Gisel of the Antae, Gisel of Sarantium, gazed back at him with those blue eyes.
"She can't see you, however," she said.
There were dolphins again. He'd wondered if he would see them, and was aware that there was something mortally foolish and vain in that doubting: as if the creatures of the sea would appear or not appear in consequence of whatever men and women did in cities, on the land.
Looked at another way (though it was a heresy), there were a great many souls to be carried these days, in and about Sarantium.
He was on a small, sleek Imperial craft, passage gained merely by showing Gisel's slim dagger with the image of her father in ivory for a handle. A gift, she'd declared it, handing it to him, a way to remember her. Though she'd also said she expected to be in Varena before too many years had passed. If all fell out as it should, there would be ceremonies in Rhodias.

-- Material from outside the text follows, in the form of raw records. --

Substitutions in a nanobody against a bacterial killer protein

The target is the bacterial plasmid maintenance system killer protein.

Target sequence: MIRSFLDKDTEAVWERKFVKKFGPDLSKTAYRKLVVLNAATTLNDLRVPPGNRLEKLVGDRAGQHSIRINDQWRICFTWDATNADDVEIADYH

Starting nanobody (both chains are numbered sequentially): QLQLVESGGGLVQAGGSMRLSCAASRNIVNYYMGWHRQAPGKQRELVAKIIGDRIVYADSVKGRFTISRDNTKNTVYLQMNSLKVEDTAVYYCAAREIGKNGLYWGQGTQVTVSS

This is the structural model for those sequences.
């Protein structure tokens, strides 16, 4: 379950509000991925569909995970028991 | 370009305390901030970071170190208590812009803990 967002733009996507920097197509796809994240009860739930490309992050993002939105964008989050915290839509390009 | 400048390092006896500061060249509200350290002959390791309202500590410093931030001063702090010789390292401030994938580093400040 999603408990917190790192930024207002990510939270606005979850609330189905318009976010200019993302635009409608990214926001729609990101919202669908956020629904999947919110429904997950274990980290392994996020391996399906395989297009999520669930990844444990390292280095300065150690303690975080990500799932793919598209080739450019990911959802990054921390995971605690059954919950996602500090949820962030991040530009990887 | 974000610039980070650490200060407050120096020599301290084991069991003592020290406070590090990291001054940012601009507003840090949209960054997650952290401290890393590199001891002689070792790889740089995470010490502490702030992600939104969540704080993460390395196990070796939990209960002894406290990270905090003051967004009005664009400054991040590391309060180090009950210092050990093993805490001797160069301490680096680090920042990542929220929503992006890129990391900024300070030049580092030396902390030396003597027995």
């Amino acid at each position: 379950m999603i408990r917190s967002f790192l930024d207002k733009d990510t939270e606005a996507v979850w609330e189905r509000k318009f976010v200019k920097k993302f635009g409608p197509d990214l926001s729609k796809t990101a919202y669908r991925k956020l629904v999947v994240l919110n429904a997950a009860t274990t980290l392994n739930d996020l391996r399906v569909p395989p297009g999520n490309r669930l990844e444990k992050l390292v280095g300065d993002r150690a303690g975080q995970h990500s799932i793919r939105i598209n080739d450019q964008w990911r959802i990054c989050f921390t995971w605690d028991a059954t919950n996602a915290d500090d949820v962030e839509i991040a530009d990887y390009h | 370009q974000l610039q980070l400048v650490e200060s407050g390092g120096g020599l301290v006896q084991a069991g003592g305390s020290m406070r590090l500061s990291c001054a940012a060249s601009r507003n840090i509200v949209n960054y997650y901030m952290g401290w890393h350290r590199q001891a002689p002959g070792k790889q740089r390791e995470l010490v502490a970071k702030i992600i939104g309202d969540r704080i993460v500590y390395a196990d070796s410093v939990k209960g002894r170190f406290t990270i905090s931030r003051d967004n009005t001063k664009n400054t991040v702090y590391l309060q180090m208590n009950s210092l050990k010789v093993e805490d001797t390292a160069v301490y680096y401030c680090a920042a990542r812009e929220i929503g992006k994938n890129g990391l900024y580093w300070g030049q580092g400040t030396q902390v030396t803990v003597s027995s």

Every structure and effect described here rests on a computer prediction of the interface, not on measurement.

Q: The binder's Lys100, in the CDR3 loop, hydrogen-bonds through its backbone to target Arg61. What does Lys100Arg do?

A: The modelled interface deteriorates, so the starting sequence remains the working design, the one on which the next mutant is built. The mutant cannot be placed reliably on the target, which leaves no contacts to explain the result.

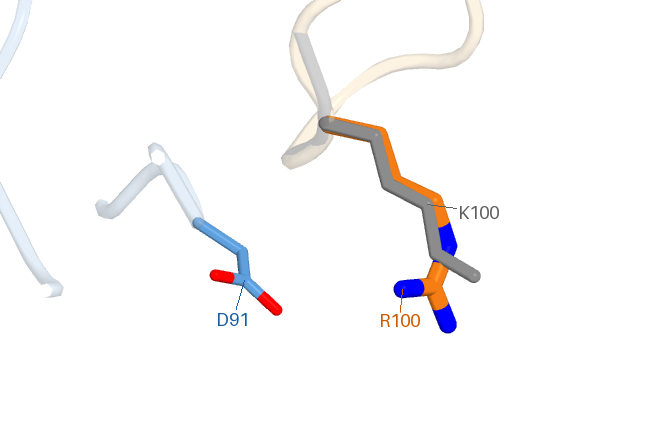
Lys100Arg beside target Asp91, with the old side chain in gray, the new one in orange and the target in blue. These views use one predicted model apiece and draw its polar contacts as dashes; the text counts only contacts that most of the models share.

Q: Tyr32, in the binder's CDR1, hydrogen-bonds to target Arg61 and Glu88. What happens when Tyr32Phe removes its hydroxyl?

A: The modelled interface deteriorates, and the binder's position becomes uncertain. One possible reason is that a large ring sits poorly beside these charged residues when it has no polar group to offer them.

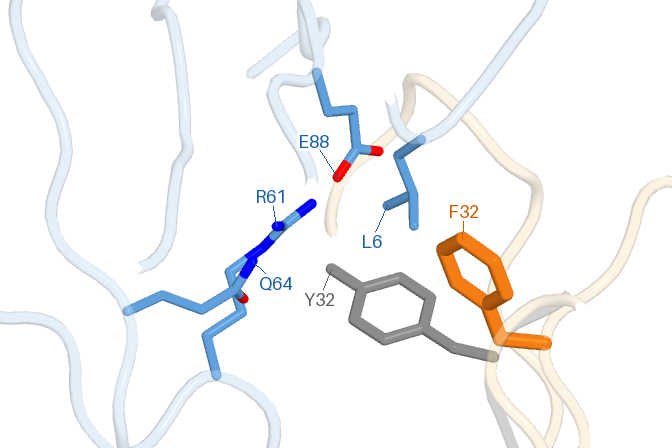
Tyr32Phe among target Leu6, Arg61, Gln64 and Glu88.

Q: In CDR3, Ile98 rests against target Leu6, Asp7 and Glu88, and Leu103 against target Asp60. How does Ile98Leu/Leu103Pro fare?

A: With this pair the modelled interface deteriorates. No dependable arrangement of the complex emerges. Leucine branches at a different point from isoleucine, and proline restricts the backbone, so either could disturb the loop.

A note had gone before him, alerting the crew that the one bearing the image of the Empress's father could sail to a place otherwise forbidden.
He had been there before.
Styliane was not in the prison cells under the palaces. Someone with a keener sense of irony and punishment-Gesius, most likely, who had lived through so much violence in his days, and survived all of it-had chosen a different place for her to live out the life the new Emperor had granted her, as a mercy to one he had wed and a sign to the people of his benevolence.
And one really didn't have to look further than Leontes on the Golden Throne and Styliane on the isle, Crispin thought, watching the dolphins beside the ship again, to find a sufficiency of ironies.
They docked, were tied, a plank was run out and down for him. The only visitor, only person disembarking here.
Memories and images. He looked, almost against his will, and saw where Alixana had dropped her cloak on the stones and walked away. He'd been dreaming of that place, moonlit.
Two Excubitors met the ship. One of those on board came down the plank and spoke quietly to them. They led him, wordlessly, along the path through the trees. Birds were singing. The sun slanted through the leafy canopy.